第四章 曹華伝十七 蒼龍国の未来
泰延帝と天鳳将軍から語られた過去は、私の胸に深い衝撃を残した。皇位継承の裏で繰り広げられた血戦、兄皇子の自害。そして、その過程で命を落とした五将軍の一人。すべての権力闘争の背後に、黒龍宗の影があった。国の根幹そのものが、すでに闇に侵されていたのだ。私の隣で、趙将隊長が唇を噛みしめていた。いつもの豪胆さは影を潜め、顔色は青白い。
「黒龍宗め……ただの宗教ではないとは思っていたが……まさか、国の心臓部にまで巣食っていたとは……」
怒りと恐怖がない交ぜになったその声は、親衛隊を率いてきた彼にとっても、この現実が耐え難いものであることを物語っていた。
泰延帝は静かに立ち上がり、窓の外に広がる宮殿の中庭を見据えた。その背中は、玉座に座す皇帝というより、未来を背負わされた一人の男のそれだった。
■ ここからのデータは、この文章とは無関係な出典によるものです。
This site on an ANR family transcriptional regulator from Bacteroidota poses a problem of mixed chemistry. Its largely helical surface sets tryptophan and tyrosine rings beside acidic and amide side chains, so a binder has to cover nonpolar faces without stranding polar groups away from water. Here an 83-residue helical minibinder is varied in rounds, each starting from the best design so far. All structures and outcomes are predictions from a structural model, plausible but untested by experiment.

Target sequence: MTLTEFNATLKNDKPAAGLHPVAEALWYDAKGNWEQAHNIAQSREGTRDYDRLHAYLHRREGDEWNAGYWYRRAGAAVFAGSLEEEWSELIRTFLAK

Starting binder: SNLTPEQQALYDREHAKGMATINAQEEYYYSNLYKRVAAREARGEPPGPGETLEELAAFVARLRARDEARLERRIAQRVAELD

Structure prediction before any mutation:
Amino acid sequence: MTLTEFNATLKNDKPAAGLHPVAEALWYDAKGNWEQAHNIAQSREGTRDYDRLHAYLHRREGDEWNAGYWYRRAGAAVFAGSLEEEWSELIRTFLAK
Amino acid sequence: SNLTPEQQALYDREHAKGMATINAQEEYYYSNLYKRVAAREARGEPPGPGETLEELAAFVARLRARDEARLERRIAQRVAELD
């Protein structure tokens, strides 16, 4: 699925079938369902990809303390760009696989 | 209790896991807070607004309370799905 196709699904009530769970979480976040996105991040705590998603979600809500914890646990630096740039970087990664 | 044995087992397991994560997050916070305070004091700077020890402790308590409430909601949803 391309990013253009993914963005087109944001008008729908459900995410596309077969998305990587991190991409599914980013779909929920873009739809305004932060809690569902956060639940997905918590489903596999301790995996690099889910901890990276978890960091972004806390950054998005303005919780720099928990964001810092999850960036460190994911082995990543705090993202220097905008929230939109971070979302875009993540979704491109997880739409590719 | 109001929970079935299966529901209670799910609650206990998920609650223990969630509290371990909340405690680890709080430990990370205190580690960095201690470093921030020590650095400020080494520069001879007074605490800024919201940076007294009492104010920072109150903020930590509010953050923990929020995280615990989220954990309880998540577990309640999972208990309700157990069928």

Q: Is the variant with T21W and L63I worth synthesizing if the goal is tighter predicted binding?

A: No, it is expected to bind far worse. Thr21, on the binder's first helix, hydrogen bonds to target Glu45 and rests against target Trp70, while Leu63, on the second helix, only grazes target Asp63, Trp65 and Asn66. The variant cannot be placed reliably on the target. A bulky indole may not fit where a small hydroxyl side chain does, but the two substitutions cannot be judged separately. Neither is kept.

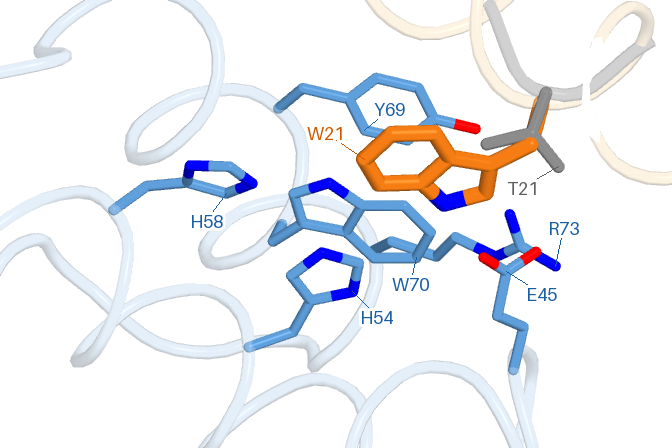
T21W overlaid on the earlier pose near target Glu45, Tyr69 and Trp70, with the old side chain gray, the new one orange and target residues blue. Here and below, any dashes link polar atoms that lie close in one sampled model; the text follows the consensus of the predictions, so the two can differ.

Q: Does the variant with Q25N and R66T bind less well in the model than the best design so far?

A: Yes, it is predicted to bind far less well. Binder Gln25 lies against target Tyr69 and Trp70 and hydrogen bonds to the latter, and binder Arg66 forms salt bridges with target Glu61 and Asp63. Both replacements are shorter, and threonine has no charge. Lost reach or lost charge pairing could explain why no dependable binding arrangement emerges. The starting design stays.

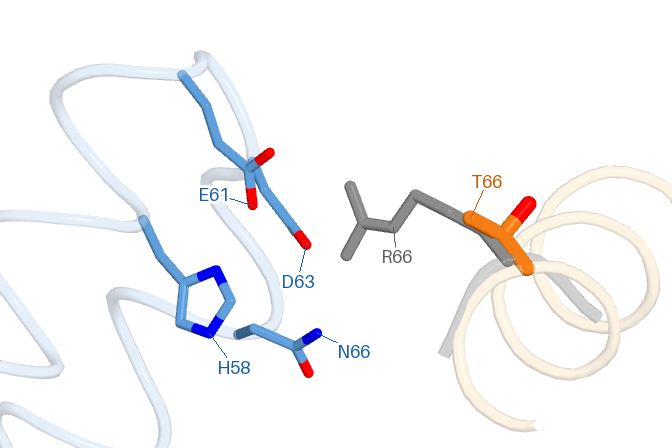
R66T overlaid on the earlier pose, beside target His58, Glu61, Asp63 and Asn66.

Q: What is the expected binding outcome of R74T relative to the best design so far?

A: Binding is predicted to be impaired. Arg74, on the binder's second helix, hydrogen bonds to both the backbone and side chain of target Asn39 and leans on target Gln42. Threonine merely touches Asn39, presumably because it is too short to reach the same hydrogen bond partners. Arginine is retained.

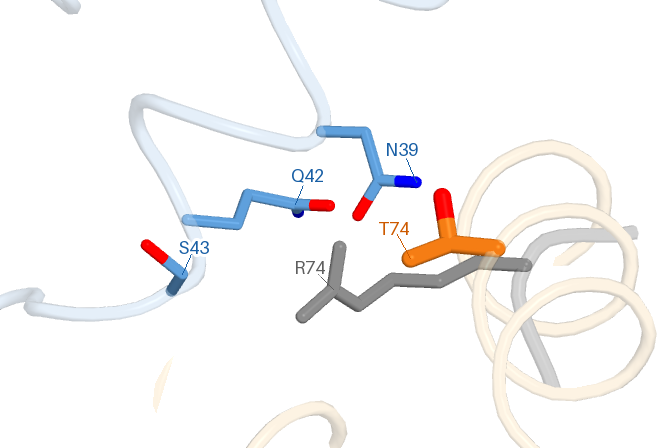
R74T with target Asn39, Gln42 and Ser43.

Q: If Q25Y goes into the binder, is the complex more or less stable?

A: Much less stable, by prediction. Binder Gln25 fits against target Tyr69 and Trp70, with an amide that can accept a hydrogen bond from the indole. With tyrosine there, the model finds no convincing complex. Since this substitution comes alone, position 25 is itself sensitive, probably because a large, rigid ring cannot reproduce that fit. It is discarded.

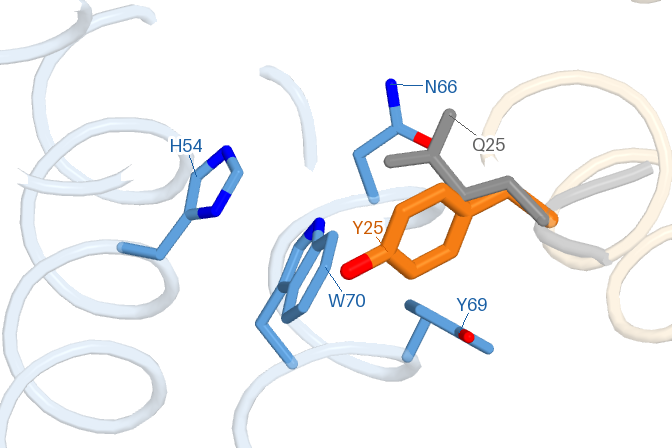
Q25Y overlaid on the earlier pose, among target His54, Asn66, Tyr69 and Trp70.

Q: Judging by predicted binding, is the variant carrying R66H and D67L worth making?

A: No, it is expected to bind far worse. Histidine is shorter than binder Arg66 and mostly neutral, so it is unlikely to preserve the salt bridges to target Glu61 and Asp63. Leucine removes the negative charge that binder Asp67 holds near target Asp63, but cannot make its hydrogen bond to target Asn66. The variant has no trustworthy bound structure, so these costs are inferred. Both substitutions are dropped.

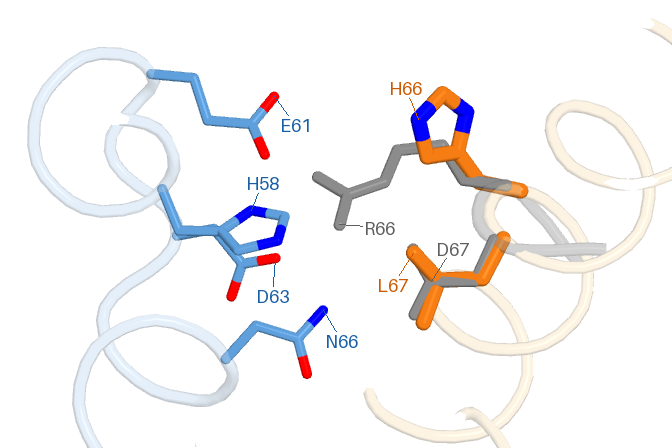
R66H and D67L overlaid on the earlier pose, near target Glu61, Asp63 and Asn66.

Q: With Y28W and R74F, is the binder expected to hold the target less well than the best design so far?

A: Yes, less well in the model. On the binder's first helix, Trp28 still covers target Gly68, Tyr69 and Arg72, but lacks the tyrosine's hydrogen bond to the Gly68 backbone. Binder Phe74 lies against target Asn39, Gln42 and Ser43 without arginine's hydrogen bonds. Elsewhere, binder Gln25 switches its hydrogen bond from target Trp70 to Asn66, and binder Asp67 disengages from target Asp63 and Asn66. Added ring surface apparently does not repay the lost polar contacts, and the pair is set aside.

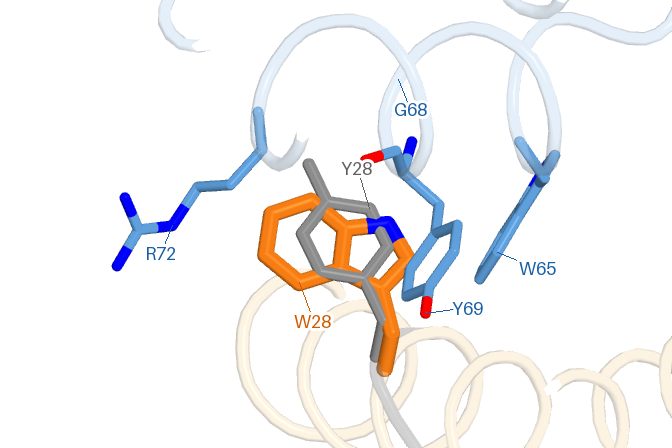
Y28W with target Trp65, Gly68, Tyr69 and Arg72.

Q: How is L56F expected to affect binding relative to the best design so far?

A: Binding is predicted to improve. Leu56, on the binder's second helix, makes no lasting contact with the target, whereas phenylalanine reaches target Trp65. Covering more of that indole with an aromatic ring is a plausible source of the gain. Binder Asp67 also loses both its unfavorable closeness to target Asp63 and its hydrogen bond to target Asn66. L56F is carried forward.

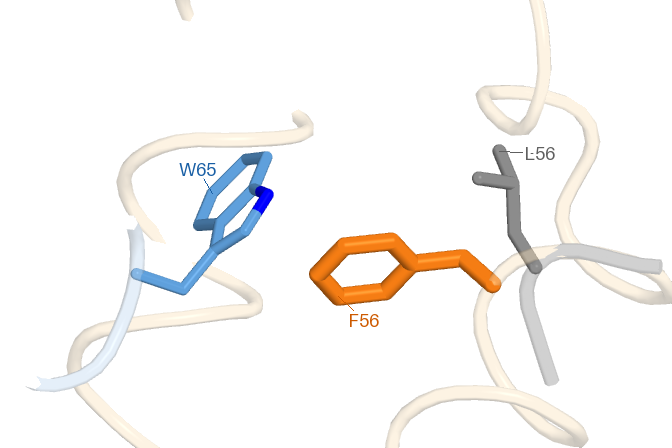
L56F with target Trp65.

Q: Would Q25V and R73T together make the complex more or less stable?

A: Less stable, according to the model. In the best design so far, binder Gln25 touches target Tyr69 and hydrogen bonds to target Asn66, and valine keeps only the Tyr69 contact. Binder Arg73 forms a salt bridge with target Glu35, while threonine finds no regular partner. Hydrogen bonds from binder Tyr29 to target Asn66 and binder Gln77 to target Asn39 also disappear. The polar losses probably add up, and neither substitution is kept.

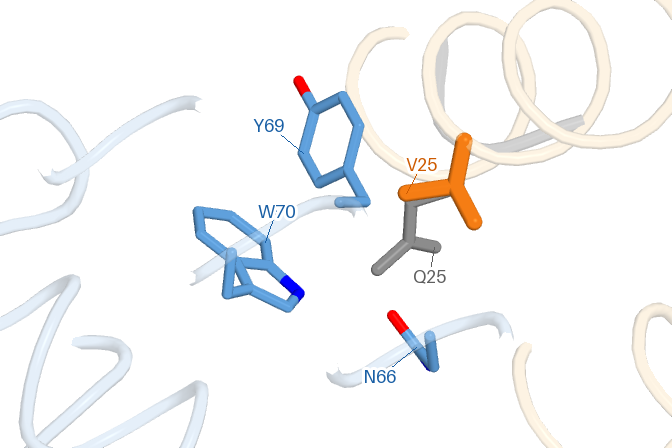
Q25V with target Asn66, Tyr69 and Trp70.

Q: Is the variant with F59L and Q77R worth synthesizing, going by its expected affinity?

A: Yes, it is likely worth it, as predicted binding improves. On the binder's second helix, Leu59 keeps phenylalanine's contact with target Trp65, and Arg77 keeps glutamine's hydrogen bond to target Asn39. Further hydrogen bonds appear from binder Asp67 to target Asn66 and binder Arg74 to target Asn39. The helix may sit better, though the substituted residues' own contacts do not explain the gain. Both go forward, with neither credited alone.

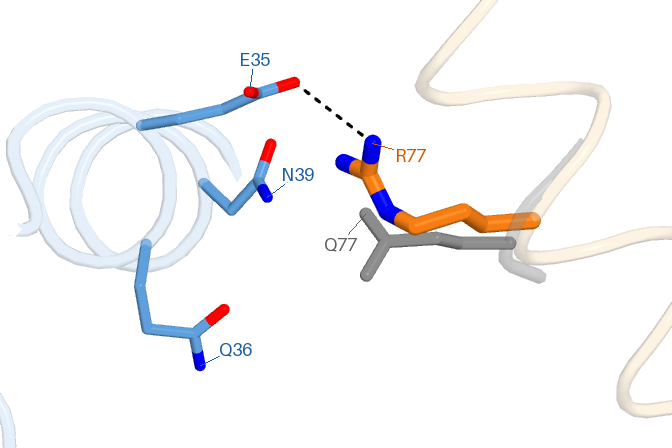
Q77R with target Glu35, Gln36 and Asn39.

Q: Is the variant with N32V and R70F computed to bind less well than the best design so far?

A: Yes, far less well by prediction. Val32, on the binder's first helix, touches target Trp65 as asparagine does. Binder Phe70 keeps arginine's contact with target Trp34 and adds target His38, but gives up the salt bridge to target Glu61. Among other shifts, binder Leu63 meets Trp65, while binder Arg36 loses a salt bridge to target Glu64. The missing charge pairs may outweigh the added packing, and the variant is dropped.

「過去の血戦は、この国を救うために避けられなかった代償だ。だが――あれで終わりではない」
空気が張りつめる。天鳳将軍が、低く言葉を継いだ。
「黒龍宗に繋がる四将軍を排除しなければ、蒼龍国は完全に闇に呑まれる。だが宮廷で粛清すれば、即座に内乱だ。首都は血に染まり、蒼龍国そのものが瓦解する。だから――最も合理的で、確実な方法を取る。…外征だ」
私は息を呑んだ。戦場という混沌。責任の所在が曖昧になり、死が日常に紛れる場所。遠征先での“戦死”に見せかけ、黒龍宗に操られた将軍たちを、一人ずつ葬る――。泰延帝は私たちを見据え、静かに言い切った。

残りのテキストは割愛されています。